Poem of the Week | May 22, 2023

This week’s Poem of the Week is “helen of troy catalogues her pregnancy cravings” by Maria Zoccola.

Maria Zoccola is a queer Southern writer with deep roots in the Mississippi Delta. She has writing degrees from Emory University and Falmouth University. Her work has previously appeared or is forthcoming in Ploughshares, Kenyon Review, The Iowa Review, ZYZZYVA, and elsewhere.

 

helen of troy catalogues her pregnancy cravings

pickles. peanut butter off a spoon. that cereal
with the little blue guys on it, the gnome things in hats,
they have the cartoon where they’re all men
except for that one blond babe who struts around
in white manolos and a flirty little slip
and all the blue guys beat each other to death over her,
a blue guy massacre, a real grisly piece of television,
although maybe i’m getting it mixed up
with something else, maybe i fell asleep watching it
and kind of dreamed the rest,
maybe what i’m really craving these days is
violence, or maybe it’s still chocolate.
corn chips. sliced watermelon. microwave pizza rolls.
bags of gummy sharks. ice cream, like a lot of ice cream,
cartons of fudge ripple i pound in one sitting
with a spoon like a dirt mover, scoop scoop
down the hole, layers of white ounces plugged
right into the skin, who was that one wizard in salem
they squashed to death in a tofu press,
giles somebody, they just kept piling it on,
and that sucker smiled his bluebird smile
and asked for more. cheesecake. jelly rolls. i’m trying
to weigh myself down, and the kid’s not doing it
fast enough. a house has to settle on its foundation,
has to stuff itself with so much life
there’s no need to beg for more. triscuits, i tell him.
get me birdseed and eggshells and shards of ice.
i want to break something on my teeth. i want to crush
it so fine the load goes down like abracadabra,
alakazam, watch me make the whole thing disappear.

 

Author’s Note

“helen of troy catalogues her pregnancy cravings” comes from my debut poetry collection, HELEN OF TROY, 1993. Part myth retelling, part character study, the book explores Helen’s isolation and rebellion as she enters adulthood as a stifled housewife grasping for agency in Middle Tennessee in the eighties and nineties.

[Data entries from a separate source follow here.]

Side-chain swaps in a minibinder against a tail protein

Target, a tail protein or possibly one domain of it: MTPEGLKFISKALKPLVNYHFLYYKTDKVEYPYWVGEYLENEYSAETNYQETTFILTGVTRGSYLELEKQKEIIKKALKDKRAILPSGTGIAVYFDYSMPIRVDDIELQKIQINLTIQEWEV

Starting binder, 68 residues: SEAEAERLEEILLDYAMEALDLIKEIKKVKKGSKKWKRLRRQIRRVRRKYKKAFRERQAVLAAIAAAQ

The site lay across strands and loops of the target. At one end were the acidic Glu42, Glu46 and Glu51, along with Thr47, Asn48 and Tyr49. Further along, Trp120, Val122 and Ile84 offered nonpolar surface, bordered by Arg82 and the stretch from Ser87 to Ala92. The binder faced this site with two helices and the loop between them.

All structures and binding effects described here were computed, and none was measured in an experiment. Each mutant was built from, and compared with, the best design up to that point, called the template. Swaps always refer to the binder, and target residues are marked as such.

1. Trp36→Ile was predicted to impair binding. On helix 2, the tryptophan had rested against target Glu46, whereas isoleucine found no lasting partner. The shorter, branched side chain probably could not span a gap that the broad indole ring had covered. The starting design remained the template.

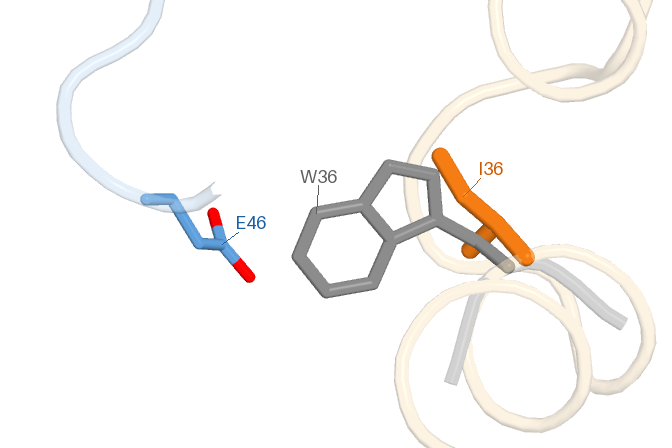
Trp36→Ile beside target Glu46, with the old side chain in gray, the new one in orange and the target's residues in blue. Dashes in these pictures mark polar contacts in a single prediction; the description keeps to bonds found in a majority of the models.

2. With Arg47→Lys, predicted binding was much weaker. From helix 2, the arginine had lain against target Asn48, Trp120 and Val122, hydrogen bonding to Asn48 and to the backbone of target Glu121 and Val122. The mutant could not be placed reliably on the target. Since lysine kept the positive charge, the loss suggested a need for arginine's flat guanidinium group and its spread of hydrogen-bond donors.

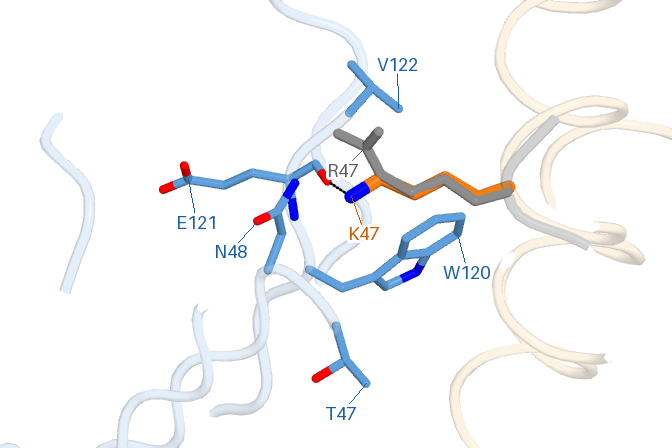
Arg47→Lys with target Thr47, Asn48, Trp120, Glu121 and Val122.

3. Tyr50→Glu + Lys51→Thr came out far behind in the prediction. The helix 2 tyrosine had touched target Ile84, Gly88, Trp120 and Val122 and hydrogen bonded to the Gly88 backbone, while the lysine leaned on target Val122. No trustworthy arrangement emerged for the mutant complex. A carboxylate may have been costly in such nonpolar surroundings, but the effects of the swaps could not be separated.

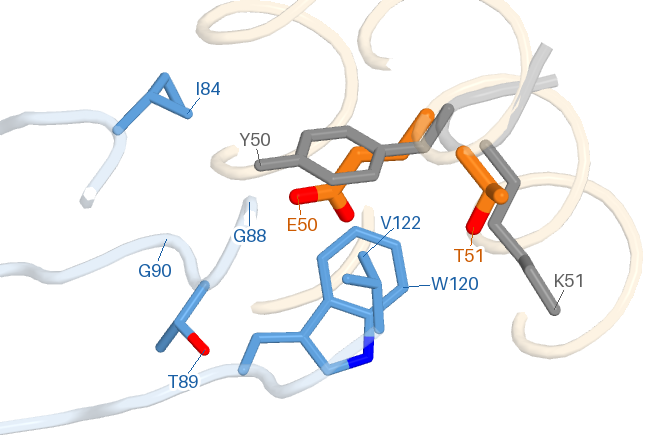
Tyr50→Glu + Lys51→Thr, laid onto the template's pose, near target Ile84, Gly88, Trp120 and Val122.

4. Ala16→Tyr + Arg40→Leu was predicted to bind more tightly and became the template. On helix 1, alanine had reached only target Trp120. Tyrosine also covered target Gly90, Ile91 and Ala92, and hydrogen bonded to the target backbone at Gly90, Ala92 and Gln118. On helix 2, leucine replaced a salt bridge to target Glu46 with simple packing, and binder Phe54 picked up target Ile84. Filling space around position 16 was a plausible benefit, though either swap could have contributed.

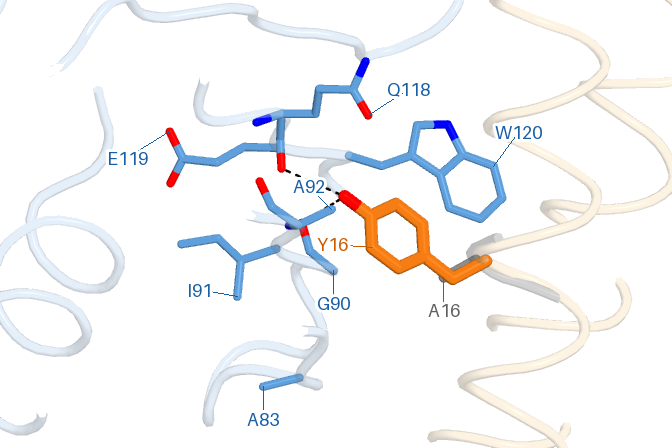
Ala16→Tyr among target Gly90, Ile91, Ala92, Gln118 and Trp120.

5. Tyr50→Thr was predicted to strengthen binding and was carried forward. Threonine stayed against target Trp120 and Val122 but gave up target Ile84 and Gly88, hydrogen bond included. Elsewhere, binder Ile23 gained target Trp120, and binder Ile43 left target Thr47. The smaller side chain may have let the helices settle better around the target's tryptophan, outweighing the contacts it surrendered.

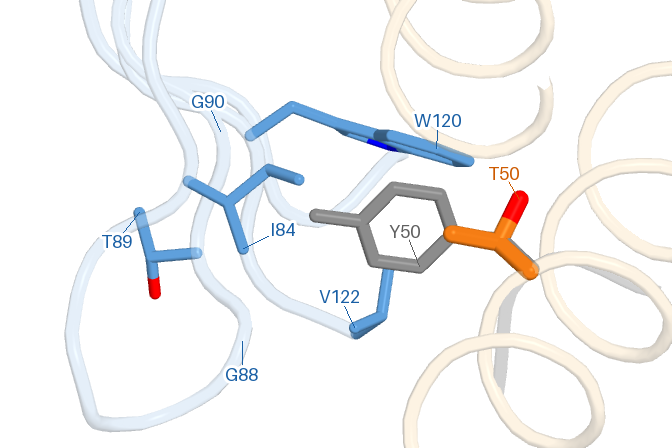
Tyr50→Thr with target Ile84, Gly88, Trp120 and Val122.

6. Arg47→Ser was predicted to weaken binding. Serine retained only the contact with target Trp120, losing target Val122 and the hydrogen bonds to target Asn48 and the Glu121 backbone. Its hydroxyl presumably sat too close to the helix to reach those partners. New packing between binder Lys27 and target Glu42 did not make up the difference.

Many of the poems in the book contain thematic or structural nods to Homer’s Iliad; in this poem, I catalogue the foods Helen is craving in a reference to Homer’s famous Catalogue of Ships in Iliad Book 2, and of course I start off the poem by transforming The Smurfs into a sort of sideways replay of the Trojan War. Helen is not a particularly maternal figure, but as a result of both her own choices and the social rigidity of her environment, few alternate life paths seem viable to her. Helen’s pregnancy is a mental and emotional battle she is waging against her own nature, one that won’t end with the birth of her daughter.